We heard Lewis Hamilton was complaining about his rear tyres around lap 18, however his team did notify him to say that the temperatures were “ok” and “on target.” Pirelli’s Paul Hembery pointed out something really interesting, saying that the tyre manufacturer found “the tyres on Grosjean’s car, still had 20% of their rubber left despite having completed more than 50 laps.”
“Although we’re running a more durable tyre this year, performance is not generally compromised,” he adds. This is something we saw in the race, with drivers like Nico Hulkenberg able to start on the Soft from 11th and move all the way up to 5th by passing cars and making key decisions strategy wise.
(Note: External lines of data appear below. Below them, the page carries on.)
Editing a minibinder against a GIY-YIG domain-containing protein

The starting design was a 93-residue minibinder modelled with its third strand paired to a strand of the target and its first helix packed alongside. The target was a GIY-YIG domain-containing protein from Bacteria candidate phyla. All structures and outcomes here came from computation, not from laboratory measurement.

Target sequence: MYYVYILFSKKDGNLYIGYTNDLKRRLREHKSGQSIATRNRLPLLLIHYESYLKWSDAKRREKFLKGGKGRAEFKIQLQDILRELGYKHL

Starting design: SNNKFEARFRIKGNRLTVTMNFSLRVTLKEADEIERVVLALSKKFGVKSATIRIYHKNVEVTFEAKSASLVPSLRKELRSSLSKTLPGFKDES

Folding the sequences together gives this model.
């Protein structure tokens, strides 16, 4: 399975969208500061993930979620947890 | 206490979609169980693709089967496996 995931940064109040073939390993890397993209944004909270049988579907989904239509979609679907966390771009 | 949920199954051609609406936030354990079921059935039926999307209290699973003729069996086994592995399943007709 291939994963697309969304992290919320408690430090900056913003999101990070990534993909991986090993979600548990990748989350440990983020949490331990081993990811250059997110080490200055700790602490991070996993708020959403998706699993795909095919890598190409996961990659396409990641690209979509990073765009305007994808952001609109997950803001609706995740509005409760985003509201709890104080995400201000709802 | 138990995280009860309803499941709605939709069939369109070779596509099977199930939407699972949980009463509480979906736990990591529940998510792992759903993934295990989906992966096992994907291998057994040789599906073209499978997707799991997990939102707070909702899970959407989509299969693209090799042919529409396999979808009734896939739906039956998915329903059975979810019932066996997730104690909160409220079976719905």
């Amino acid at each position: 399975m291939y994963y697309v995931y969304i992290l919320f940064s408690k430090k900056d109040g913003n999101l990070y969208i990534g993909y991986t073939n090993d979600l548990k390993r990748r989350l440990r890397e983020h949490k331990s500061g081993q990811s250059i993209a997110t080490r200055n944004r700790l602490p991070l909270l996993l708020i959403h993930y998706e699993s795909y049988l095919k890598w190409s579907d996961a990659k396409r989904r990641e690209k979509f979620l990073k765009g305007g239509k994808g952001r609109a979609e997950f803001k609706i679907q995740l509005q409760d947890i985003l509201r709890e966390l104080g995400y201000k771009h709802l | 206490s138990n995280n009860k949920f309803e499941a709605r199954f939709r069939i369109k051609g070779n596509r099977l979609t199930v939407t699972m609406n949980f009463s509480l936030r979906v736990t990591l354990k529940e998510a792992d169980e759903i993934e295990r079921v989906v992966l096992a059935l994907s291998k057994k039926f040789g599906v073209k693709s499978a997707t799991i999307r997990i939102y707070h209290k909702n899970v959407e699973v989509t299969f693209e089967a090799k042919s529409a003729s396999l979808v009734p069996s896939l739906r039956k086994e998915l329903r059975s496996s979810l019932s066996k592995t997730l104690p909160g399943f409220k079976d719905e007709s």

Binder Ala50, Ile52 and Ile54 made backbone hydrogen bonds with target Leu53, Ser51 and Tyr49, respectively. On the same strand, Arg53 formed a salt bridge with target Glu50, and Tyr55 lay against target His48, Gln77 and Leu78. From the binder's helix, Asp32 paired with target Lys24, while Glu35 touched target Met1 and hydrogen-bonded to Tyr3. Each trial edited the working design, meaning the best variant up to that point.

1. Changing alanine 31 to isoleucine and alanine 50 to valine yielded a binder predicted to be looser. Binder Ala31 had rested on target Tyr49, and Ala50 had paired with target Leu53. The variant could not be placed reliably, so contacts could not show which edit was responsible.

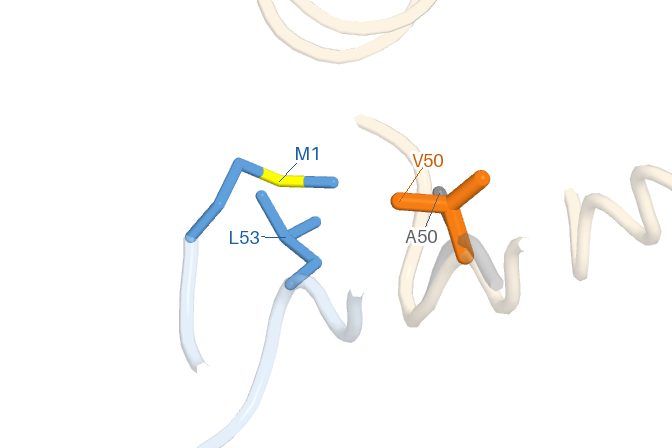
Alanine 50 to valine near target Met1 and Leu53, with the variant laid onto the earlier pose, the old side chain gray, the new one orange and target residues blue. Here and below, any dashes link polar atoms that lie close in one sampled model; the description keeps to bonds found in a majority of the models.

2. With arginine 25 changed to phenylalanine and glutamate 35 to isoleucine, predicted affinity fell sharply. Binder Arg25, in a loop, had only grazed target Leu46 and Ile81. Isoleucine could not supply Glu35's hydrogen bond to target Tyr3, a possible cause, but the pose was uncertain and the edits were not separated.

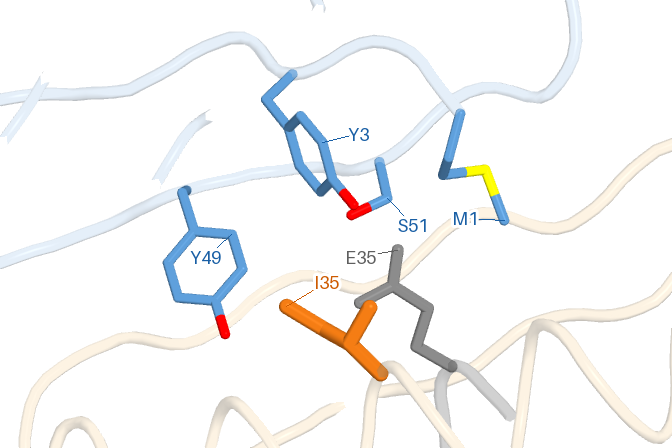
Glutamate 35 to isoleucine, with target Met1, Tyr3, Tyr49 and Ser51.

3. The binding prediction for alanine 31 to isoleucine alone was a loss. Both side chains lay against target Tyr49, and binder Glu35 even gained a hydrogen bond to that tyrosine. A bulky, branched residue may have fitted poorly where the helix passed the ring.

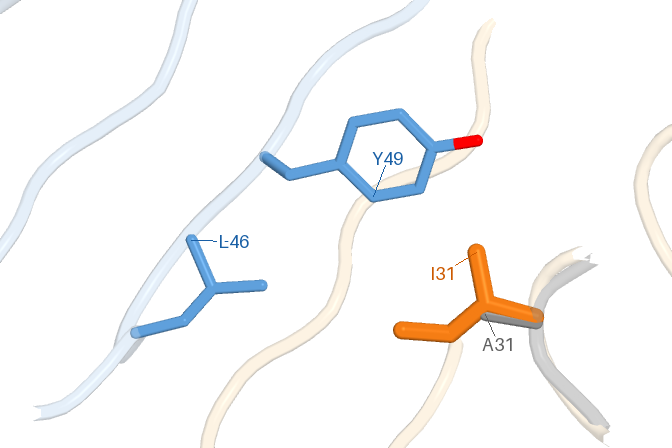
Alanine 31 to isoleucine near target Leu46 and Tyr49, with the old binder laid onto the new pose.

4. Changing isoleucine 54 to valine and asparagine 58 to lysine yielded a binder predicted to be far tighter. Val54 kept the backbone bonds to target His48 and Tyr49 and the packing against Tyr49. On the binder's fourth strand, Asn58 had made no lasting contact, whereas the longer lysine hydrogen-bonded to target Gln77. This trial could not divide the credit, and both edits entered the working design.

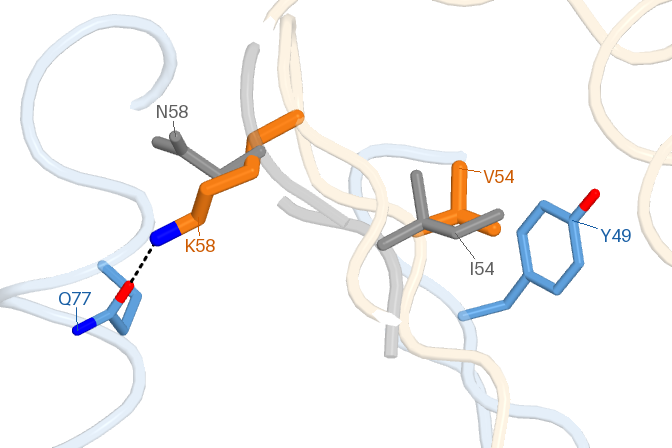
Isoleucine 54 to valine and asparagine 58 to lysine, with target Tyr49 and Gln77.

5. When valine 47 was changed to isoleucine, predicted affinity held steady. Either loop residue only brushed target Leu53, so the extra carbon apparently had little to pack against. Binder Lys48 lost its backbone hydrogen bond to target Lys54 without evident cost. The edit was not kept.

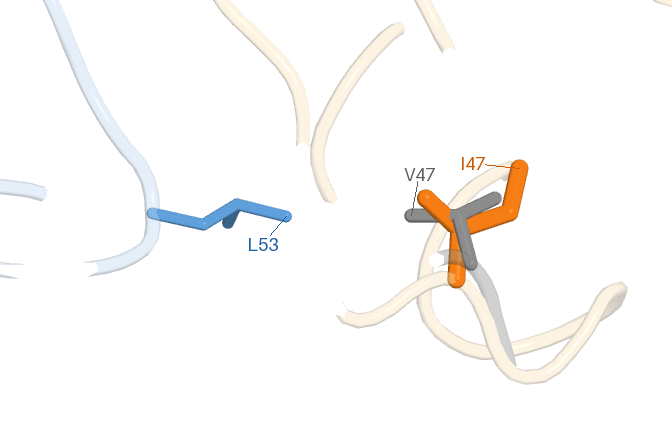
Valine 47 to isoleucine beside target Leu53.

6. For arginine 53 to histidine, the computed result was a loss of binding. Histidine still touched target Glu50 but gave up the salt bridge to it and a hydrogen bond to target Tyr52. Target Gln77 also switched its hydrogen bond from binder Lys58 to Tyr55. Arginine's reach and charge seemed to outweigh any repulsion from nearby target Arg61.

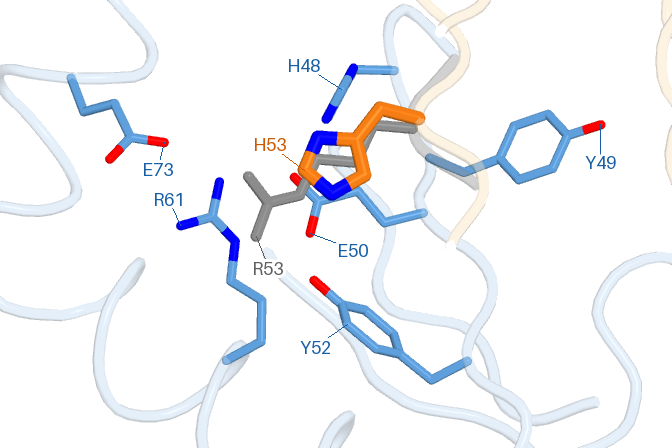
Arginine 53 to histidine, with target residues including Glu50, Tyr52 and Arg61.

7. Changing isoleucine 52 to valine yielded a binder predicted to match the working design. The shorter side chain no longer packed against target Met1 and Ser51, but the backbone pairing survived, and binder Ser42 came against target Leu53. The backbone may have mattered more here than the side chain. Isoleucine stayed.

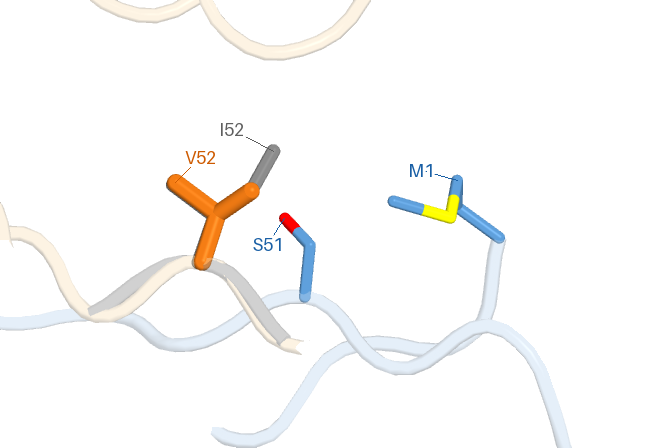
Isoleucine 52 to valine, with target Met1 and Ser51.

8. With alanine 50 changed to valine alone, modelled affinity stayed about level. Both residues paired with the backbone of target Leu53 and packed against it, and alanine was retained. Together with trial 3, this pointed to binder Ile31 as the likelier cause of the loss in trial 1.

That move on Magnussen into the tunnel will probably forever stick out as the best move of the race for me, despite many fabled attempts at the hairpin.
Williams’ Felipe Massa also looked to capitalise on tyre strategy after getting knocked out of Qualifying by Marcus Ericsson in the Caterham, employing what Pirelli described as a “innovative” strategy to run on the Super-Soft tyre for 45 laps, before switching to the Soft for the final stint. That allowed him to get from 16th to 7th. Grosjean also went on a similar strategy, ending up in 8th overall.
Mercedes it seems were reacting to an inevitable Safety Car period, as they knew they could run for the entire race without tyre problems. Of course it would be a case of who reacts first out of their drivers that sees which one out of Hamilton and Rosberg get track position. Hamilton thought he should’ve came in as soon as the incident happened to cover the Safety Car coming out, however he said after the race that the strategist they had at Mercedes only focuses on whats best for the team, which means he probably would’ve risked coming in and his crew not being ready for him.
Fuel management really proved to be the big factor for those two, with Rosberg using more in the middle part of the race than Hamilton, which forced him to back off in some key areas of the track. That ultimately allowed the battle to remain as close as it did throughout the race.
For Marussia meanwhile it seemed to be a luck of the draw. They were just in the right place at the right time, and that allowed them to clinch their first ever points in Formula 1 – a feat that is quite hard for a team in such a competitive sport. I think I join the entire F1 community in wishing them a congratulations.